** Opening Input data block **

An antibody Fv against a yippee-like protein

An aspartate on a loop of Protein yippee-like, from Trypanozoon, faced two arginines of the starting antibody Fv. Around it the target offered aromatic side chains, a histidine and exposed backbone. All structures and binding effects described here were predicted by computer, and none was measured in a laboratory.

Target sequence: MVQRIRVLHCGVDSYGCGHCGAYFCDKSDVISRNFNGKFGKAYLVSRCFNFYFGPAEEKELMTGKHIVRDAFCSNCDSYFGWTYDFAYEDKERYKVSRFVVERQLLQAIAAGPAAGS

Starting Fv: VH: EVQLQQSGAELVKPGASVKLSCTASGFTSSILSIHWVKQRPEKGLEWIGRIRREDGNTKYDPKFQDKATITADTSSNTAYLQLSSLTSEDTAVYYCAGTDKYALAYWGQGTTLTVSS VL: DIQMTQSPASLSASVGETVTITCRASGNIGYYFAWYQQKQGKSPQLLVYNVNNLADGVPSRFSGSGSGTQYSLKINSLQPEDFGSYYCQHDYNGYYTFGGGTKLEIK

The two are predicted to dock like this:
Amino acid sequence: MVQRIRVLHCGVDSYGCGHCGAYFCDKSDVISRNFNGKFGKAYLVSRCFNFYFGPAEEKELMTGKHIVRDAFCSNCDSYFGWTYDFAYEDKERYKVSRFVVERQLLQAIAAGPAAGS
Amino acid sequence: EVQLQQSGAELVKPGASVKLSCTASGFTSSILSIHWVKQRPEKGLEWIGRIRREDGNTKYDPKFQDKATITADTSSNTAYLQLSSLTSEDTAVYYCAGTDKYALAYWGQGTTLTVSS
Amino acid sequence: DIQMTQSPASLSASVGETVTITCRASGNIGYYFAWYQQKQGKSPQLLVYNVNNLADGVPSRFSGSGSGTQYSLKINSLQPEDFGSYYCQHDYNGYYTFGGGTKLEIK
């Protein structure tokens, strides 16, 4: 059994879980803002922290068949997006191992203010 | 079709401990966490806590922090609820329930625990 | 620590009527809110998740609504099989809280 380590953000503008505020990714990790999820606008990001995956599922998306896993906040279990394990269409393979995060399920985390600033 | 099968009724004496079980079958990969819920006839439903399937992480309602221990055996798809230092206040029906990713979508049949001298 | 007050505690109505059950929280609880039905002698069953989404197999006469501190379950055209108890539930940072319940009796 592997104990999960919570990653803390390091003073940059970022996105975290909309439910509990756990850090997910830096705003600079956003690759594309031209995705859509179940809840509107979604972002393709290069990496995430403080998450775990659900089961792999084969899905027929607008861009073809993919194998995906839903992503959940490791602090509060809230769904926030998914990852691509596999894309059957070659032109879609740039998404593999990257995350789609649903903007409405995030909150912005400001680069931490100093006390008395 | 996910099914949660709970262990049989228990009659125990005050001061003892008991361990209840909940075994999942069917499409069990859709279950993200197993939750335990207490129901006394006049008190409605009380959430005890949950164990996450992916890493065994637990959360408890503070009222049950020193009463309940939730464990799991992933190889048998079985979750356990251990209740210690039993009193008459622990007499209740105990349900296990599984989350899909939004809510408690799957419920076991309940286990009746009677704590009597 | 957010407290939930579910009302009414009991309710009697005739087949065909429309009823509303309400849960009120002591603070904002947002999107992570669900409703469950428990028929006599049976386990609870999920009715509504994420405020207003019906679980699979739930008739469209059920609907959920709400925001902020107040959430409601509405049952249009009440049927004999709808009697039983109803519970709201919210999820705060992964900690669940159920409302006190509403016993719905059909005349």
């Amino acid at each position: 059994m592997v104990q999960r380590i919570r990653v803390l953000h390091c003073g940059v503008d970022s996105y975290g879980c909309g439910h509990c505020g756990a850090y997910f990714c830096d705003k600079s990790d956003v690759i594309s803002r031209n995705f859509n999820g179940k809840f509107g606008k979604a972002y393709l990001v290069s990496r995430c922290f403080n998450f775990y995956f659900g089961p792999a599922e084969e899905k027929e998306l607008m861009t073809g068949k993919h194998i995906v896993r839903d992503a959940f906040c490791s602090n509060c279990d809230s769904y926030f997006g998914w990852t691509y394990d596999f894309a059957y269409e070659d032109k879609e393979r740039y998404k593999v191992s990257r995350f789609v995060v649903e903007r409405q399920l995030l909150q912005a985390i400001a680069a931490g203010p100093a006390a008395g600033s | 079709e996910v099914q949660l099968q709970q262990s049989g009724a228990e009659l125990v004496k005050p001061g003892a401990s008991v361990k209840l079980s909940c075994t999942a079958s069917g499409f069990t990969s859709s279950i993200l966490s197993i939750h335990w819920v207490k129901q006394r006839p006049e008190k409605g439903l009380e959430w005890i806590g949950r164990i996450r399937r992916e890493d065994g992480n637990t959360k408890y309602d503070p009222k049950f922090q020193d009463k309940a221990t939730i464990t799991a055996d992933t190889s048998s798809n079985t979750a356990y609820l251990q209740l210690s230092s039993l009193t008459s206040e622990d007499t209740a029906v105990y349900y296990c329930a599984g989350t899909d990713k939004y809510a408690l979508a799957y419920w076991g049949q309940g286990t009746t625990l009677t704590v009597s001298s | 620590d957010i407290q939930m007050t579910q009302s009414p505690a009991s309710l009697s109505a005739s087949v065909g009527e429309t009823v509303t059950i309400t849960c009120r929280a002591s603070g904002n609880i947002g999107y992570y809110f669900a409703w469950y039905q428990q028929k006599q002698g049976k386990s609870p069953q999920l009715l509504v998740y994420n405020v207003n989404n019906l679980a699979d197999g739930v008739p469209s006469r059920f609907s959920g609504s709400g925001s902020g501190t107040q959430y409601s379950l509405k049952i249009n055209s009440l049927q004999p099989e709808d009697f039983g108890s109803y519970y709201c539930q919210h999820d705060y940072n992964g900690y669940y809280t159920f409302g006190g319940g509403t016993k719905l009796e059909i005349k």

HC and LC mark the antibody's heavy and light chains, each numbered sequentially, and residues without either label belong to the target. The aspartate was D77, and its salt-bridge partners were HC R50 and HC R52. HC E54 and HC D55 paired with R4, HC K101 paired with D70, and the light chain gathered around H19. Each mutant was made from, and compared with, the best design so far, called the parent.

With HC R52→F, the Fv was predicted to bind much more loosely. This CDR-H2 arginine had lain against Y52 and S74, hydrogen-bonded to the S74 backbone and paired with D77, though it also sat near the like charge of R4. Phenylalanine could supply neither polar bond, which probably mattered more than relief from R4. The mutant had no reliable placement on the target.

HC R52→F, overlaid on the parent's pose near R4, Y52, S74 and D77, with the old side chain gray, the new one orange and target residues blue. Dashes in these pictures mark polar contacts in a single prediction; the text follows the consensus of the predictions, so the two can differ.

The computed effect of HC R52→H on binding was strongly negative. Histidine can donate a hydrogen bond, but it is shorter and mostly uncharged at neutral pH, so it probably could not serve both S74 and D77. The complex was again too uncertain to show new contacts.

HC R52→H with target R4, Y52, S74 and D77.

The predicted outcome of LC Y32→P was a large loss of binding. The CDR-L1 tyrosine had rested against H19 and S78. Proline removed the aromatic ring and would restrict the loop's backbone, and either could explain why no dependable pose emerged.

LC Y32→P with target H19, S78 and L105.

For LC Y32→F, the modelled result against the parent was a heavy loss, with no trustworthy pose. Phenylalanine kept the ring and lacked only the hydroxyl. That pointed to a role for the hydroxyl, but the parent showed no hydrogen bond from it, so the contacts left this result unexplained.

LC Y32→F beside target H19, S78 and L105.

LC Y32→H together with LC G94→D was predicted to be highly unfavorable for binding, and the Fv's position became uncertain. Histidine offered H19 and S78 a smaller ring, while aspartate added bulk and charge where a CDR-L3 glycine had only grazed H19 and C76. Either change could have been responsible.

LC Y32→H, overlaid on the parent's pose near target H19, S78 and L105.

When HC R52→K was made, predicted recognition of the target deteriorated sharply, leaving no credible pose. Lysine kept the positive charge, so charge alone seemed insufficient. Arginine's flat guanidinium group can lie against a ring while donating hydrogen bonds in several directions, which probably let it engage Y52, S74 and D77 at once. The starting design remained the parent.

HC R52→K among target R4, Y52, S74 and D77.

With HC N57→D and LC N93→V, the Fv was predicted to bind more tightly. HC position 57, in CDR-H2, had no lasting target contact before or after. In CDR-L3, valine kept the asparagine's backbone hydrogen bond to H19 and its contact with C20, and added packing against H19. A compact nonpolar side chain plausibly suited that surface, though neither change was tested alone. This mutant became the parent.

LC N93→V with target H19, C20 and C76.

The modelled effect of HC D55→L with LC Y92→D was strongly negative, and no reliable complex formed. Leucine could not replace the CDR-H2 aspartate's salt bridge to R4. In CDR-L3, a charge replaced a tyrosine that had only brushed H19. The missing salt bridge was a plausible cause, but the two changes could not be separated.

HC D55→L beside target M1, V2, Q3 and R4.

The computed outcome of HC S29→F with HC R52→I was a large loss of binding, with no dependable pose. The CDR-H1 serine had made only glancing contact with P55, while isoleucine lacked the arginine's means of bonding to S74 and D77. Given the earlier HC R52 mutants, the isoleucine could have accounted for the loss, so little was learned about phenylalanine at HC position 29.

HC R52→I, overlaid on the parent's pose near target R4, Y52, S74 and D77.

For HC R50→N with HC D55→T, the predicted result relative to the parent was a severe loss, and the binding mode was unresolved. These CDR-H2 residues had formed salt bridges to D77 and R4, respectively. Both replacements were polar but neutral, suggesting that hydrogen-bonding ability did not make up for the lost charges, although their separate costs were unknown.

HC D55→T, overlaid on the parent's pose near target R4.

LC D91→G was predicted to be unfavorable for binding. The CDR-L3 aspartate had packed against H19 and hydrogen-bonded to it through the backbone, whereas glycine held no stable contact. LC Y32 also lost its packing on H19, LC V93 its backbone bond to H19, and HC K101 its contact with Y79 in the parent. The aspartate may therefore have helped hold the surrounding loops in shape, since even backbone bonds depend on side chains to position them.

** Closing Input data block **

Filter the entries and copy each line with "overlaid".

Exercise result:
HC R52→F, overlaid on the parent's pose near R4, Y52, S74 and D77, with the old side chain gray, the new one orange and target residues blue. Dashes in these pictures mark polar contacts in a single prediction; the text follows the consensus of the predictions, so the two can differ.
LC Y32→H, overlaid on the parent's pose near target H19, S78 and L105.
HC R52→I, overlaid on the parent's pose near target R4, Y52, S74 and D77.
HC D55→T, overlaid on the parent's pose near target R4.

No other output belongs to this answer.